再须声明者,即此书本应名为《人生理想之比较研究》,因为普通多以哲学为大名,而以人生哲学为其一部。而此书以为哲学之目的在确定“理想人生”,故哲学即是“人生理想”。故不应于哲学之外,再立人生哲学之名。不过“人生理想”一词,在中文尚未甚通行,在一般人心中,不易引起何种感想,故此书名中仍用“人生哲学”一词。在中国现在流行诸名词中,此一词含义尚与“人生理想”相近。

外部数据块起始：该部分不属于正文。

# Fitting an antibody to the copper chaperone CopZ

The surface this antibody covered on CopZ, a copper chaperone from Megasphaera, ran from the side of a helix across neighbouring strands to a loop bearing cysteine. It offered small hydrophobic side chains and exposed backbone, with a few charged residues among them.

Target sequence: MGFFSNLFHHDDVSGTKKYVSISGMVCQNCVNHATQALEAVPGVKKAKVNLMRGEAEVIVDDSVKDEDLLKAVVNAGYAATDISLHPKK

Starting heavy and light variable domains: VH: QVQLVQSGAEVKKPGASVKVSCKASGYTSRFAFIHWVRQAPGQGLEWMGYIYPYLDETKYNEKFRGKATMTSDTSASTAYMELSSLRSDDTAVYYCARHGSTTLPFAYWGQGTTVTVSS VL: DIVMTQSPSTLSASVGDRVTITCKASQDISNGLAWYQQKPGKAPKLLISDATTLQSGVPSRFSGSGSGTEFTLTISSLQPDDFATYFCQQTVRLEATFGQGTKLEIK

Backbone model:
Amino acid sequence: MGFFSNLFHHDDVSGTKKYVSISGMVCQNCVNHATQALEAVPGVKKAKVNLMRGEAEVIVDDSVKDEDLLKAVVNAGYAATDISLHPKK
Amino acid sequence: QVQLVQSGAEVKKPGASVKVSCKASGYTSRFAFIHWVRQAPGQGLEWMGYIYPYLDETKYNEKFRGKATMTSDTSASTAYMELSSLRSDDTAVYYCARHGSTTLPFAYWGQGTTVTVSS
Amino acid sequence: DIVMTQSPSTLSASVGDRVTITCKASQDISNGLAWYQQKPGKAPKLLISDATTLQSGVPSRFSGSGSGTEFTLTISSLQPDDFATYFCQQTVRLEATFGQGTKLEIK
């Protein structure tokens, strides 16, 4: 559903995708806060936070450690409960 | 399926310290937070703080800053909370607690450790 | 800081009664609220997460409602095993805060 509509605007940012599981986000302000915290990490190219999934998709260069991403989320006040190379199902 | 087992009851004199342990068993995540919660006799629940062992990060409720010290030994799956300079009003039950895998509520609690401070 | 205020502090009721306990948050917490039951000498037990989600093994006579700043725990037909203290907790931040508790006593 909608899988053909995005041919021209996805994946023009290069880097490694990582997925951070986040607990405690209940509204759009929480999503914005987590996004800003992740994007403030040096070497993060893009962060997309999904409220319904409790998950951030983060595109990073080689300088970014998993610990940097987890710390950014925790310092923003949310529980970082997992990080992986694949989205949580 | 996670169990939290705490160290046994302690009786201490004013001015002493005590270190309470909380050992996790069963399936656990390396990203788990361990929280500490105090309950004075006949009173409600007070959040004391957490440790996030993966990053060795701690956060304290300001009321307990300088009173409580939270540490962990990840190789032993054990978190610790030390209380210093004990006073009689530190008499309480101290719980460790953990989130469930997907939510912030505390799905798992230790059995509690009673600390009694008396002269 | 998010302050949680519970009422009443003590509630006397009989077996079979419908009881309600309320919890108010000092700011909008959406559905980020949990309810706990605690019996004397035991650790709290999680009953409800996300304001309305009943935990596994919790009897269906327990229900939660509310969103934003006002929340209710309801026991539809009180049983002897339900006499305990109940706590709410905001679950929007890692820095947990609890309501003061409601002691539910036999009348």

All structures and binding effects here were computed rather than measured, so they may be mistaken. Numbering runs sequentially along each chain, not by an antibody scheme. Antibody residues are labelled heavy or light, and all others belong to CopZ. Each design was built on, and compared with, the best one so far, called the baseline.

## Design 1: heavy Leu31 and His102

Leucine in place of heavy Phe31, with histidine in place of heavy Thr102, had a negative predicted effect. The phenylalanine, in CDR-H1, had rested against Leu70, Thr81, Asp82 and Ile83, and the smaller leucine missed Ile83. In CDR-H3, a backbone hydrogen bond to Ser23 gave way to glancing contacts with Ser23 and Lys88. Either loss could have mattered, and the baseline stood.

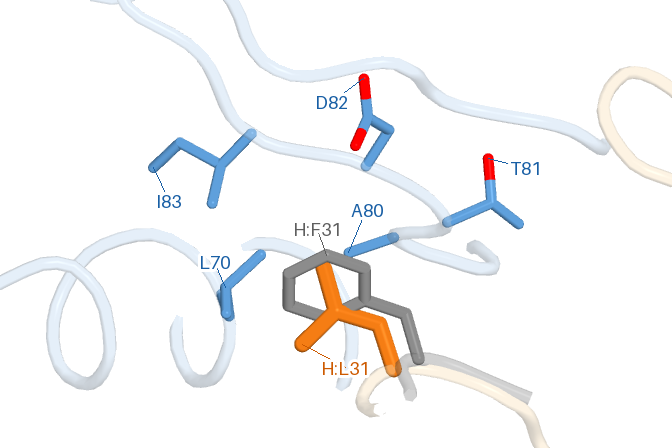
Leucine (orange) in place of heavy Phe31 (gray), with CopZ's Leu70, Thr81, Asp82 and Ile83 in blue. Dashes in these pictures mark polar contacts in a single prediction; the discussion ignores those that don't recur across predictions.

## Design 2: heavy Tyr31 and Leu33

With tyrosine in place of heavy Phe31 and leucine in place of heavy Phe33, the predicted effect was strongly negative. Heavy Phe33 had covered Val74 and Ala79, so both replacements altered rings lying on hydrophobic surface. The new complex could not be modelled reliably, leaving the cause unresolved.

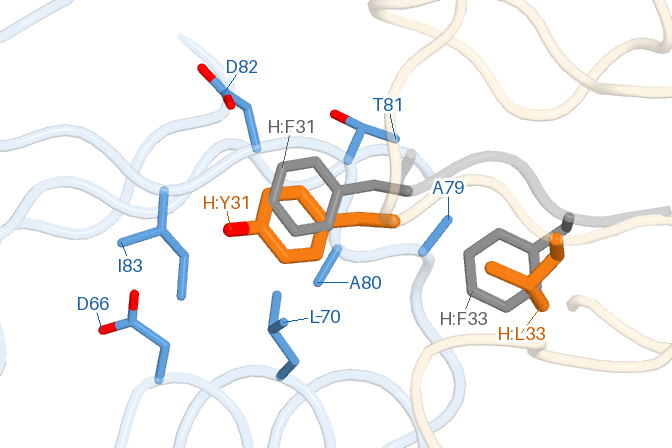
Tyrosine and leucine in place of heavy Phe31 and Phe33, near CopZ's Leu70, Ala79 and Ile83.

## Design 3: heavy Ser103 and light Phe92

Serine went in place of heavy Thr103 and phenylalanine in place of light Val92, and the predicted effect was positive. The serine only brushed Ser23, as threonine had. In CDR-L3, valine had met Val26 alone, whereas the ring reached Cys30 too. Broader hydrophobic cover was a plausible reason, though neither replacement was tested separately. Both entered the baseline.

近几年来,学问界中最流行的,大概即所谓文化问题了。自有所谓新文化运动以来,我们时常可在口头上听到,或在文字上看见“文化”、“文明”、“东西文化”等名词,及关于他们之讨论。我们生在这个欧亚交通的时代,有过许多前人所未有之经验,见过许多前人所未见之事物。这些事物,大约可分为两种:一种是我们原有者,一种是西洋新来者。他们是很不相同,而且往往更相矛盾、相冲突。因此,我们之要比较、批评、估量他们,乃是一种自然的趋势。“人生理想之比较研究”,便是此种趋势之产物。
对于唯物史观之批评
历史有二义:一是指事情之自身,一是指事情之记述。换言之,所谓历史者,或即是其主人翁之活动之全体,或即史学家对于此活动之记述。历史哲学所说之历史,即依其第一义。一民族之历史,是常变的,而各民族之历史,又极不相同。有一派历史哲学,“相信只有客观的物质原因,可以变动社会,可以解释历史,可以支配人生观,这便是‘唯物的历史观’”。陈独秀先生又说:“唯物史观的哲学,也并不是不重视思想文化宗教道德教育等心的现象之存在,唯只承认它们都是经济基础上面之建筑物,而非基础之本身。”近几年来,马克思的经济史观,随着他的社会主义,在中国颇为流行。我以为一时代的经济情形,对于其时代之文化等,甚有影响。此诚无人否认。然吾人试想,于天空地阔之天然界内,以何因缘,忽有所谓经济情形?沙漠与森林,同为天然界之物,何以其一无经济的价值,而其他则有?假使宇宙之内本无人类,则恐只有天然情形,而无所谓经济情形,而所谓经济的价值,更无由成立。一切事物,必依其对于人之物质的需要及欲望之关系,始可归之于经济范围之内。故凡言经济,则已承认有“心的现象”——欲望等之先行存在。人皆求生活,而又求好的生活——幸福,以及最好的生活——最大的幸福。凡人所做之事物,如所谓经济、宗教、思想、教育等,皆所以使人得生活或好的生活者。陈独秀先生以知识思想言论教育等皆经济的儿子。以我之见,则经济及知识思想言论教育等皆人之欲之儿子。人因有欲,所以活动,此活动即是历史,而经济知识等,则历史各部分之内容。实际上之历史如是,所以史学家写出之历史,亦有通史,有专史。通史之对象,即是上述之历史;专史之对象,即上述历史各部分之内容。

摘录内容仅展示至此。